Un indispensable travail empirique et une nécessaire comparaison internationale doivent permettre d’identifier et d’objectiver les acteurs, de révéler les concurrences et les conflits potentiels entre des acteurs nationaux en charge des relations internationales sportives, de repérer des acteurs autres qu’étatiques (villes, régions, nations sans État, acteurs privés), d’identifier le rôle effectif des administrations nationales et des organisations sportives, de distinguer les processus à l’œuvre et de mesurer leurs effets. Il s’agira ainsi de dépasser les opinions communes et d’aller au-delà de concepts souvent mobilisés dans ce cadre, comme soft-power et nation-branding, dont Ludovic Tournès ou Laurence Badel ont bien montré les limites. Afin de sortir d’une vision occidentalocentrée, on encouragera les communications portant sur la question impériale, sur les États nouvellement apparus depuis 1918, sur les tentatives de créer un « Sud global » sportif…

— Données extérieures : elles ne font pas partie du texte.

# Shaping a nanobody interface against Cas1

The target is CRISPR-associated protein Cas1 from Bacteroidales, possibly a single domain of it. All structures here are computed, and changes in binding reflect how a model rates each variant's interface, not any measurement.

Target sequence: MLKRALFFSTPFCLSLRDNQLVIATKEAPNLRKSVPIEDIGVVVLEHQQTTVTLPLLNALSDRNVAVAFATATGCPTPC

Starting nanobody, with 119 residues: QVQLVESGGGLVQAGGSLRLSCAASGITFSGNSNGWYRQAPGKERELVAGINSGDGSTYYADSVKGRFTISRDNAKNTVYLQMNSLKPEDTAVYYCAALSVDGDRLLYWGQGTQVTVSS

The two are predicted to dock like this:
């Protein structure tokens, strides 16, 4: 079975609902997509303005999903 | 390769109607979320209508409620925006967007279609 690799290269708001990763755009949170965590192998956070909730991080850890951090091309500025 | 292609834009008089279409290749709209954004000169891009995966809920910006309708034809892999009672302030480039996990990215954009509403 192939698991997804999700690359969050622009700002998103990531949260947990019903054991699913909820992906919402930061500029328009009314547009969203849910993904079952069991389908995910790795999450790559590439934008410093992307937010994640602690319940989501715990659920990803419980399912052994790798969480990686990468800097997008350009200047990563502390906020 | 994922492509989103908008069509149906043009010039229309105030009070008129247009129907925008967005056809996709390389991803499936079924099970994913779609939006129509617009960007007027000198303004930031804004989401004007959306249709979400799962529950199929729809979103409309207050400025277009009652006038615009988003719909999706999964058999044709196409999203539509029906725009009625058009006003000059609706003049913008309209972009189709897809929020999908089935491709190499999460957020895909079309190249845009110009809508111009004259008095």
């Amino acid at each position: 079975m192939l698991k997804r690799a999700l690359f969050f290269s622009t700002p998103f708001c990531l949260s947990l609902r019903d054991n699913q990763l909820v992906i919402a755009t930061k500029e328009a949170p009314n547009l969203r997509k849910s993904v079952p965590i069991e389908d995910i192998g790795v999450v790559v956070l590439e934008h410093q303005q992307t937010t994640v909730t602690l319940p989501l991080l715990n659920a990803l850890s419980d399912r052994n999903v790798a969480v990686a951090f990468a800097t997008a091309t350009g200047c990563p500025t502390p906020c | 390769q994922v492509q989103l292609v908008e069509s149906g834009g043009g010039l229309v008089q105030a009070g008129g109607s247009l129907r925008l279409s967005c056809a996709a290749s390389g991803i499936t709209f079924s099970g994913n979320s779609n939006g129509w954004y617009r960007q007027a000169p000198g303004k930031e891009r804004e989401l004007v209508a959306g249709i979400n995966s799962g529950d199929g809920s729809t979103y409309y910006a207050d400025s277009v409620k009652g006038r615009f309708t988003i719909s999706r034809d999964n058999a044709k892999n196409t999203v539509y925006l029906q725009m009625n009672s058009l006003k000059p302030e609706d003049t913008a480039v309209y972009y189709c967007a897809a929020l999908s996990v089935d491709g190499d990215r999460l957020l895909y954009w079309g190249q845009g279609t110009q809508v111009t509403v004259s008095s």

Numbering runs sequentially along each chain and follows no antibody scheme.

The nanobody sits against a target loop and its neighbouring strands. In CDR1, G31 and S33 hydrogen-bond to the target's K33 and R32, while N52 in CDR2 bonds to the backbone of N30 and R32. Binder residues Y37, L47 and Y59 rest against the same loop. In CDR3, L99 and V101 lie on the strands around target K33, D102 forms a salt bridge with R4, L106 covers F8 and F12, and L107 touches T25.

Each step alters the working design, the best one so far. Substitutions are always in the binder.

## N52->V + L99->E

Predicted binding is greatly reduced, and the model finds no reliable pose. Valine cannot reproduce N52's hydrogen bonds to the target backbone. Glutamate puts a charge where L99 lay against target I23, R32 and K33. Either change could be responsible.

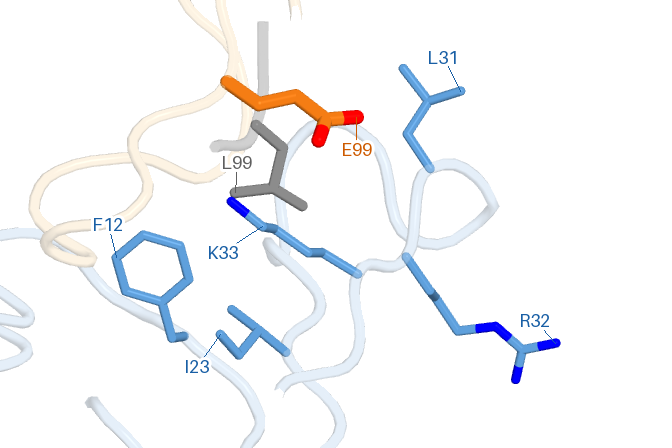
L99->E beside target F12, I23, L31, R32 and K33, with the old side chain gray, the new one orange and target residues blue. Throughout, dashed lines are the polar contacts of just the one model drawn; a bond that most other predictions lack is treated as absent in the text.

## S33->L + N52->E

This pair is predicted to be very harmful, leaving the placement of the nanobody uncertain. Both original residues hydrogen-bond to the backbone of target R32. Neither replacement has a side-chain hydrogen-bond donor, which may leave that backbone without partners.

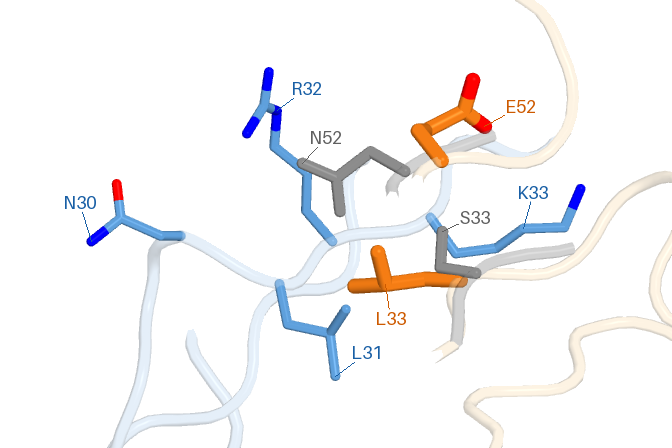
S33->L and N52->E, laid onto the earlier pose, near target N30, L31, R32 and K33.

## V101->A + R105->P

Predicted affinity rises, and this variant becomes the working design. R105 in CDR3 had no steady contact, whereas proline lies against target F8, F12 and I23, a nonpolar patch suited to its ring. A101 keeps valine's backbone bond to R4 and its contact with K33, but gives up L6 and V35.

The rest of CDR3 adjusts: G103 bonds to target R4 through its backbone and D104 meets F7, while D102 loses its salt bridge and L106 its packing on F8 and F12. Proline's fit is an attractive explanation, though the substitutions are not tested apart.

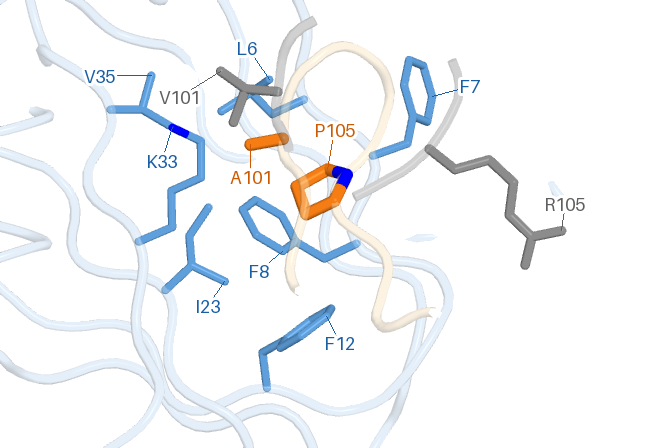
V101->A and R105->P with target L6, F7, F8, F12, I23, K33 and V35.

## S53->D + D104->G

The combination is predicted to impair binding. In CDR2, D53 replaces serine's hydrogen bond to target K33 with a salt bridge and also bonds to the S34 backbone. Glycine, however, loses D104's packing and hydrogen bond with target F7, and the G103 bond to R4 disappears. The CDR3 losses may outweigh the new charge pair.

Dans cette perspective, nous souhaitons réunir des contributions autour des axes suivants :

Axe 1 : La mise à l’agenda des diplomaties sportives et leur déploiement

  • Genèse du sport en tant qu’objet de diplomatie.
  • Évolution des diplomaties sportives nationales (Occident, empires coloniaux, nouveaux États indépendants, « Sud global » sportif) ;
  • Organisations intergouvernementales, coopération multilatérale et questions d’éducation physique et de sports.

Axe 2 : Les acteurs de la diplomatie face au(x) sport(s)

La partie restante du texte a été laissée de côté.